Однажды приезжал в Саратов Иосиф Гофман{404}, пианист, которым я увлекался, ещё когда был совсем молодым студентом. Катёна тоже с большим увлечением всегда слушала Гофмана. Денег было у нас мало, но мы истратили на билеты всё до копейки, зато не пропустили ни одного концерта.

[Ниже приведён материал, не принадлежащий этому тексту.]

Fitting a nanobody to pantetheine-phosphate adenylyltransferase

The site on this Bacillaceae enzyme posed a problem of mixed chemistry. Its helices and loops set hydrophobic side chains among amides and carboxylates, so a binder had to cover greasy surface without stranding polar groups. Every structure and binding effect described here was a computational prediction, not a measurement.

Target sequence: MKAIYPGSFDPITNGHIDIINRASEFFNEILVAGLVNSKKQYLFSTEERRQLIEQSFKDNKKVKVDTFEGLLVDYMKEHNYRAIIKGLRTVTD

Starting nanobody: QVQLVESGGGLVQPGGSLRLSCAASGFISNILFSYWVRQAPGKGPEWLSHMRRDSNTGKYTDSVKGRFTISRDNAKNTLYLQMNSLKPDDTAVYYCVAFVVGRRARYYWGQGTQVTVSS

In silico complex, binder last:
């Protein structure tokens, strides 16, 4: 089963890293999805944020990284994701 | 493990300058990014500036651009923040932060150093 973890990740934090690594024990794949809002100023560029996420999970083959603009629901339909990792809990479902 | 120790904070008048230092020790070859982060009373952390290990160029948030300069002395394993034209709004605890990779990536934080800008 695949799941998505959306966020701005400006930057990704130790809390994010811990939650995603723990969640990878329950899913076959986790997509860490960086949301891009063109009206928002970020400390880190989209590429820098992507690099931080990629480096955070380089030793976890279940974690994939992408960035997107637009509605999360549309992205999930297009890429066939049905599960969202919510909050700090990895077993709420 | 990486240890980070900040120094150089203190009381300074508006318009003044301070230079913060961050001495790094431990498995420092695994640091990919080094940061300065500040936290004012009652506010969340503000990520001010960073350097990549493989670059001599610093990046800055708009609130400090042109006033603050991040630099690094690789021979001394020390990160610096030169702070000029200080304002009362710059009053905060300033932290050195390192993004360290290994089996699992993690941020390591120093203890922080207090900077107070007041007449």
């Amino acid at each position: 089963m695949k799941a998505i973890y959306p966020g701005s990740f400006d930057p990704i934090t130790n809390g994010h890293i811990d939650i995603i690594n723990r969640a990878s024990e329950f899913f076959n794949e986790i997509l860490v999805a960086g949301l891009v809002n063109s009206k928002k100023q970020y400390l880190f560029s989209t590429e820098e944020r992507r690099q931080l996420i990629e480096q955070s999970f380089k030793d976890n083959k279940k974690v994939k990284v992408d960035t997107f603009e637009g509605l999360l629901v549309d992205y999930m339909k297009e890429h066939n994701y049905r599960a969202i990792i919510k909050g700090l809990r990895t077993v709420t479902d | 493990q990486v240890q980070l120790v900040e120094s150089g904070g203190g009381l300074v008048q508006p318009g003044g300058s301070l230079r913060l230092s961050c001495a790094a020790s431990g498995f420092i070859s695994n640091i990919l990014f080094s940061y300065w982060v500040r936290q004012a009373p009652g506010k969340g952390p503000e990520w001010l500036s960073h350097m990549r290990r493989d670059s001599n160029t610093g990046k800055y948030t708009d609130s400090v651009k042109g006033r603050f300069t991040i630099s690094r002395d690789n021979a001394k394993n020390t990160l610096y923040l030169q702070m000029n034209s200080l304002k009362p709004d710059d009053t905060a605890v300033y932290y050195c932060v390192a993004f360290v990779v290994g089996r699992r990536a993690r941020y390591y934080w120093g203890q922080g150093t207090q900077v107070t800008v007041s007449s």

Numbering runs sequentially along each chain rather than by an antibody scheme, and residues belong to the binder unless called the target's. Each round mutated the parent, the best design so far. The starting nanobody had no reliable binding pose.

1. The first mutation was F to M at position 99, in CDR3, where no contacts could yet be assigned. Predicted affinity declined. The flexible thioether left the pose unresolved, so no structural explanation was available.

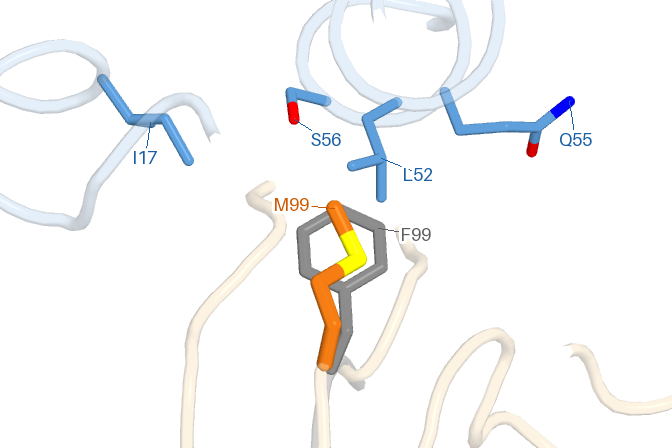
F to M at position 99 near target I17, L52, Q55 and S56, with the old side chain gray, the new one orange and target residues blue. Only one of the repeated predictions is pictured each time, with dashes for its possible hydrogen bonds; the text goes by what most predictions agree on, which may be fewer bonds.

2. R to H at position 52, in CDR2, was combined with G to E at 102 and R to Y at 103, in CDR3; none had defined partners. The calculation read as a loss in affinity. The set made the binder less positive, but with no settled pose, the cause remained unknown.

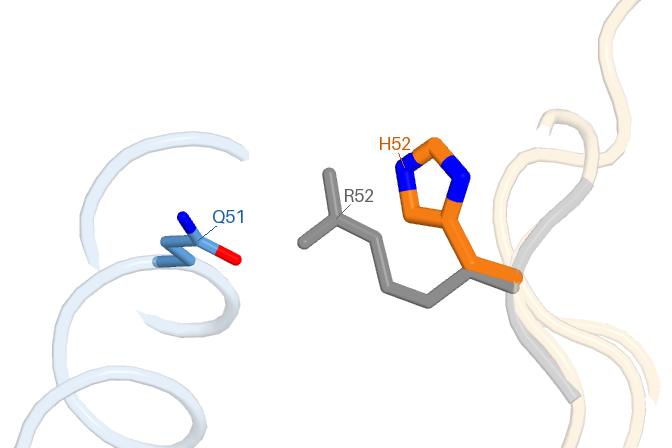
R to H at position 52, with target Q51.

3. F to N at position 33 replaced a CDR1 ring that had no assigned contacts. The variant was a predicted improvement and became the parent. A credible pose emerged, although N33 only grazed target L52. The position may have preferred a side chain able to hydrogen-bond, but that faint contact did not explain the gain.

Был ещё такой случай в моей музыкальной жизни. Приходит ко мне Я. Я. Гаек и от имени консерваторских музыкантов просит принять участие в симфоническом оркестре, который экстренно организуется по поводу приезда Глазунова{405}. Постоянного симфонического оркестра в Саратове в то время не было, и Глазунов должен был дирижировать концертом из своих произведений. Я, конечно, согласился, несмотря на мнение Челинцева. В оркестре Гаек был концертмейстером, а я сидел рядом с ним, то есть занимал место второго концертмейстера. На репетициях Глазунов дирижировал сидя, он был грузным, одряхлевшим человеком, но на концерте он подтянулся и во фраке за дирижёрским пультом уже был совсем молодцом.
Играли мы одну из его симфоний, потом солировал Козолупов, профессор Саратовской консерватории, на виолончели, и оркестр аккомпанировал. Кажется, ещё какую-то увертюру играли. Конечно, появление на эстраде Глазунова было для музыкального Саратова большим событием.
С отъездом Глазунова симфонический оркестр опять перестал существовать. Но мне вполне хватало камерной музыки. С П. К. Всеволожским мы и концерты играли, до концертов Чайковского включительно.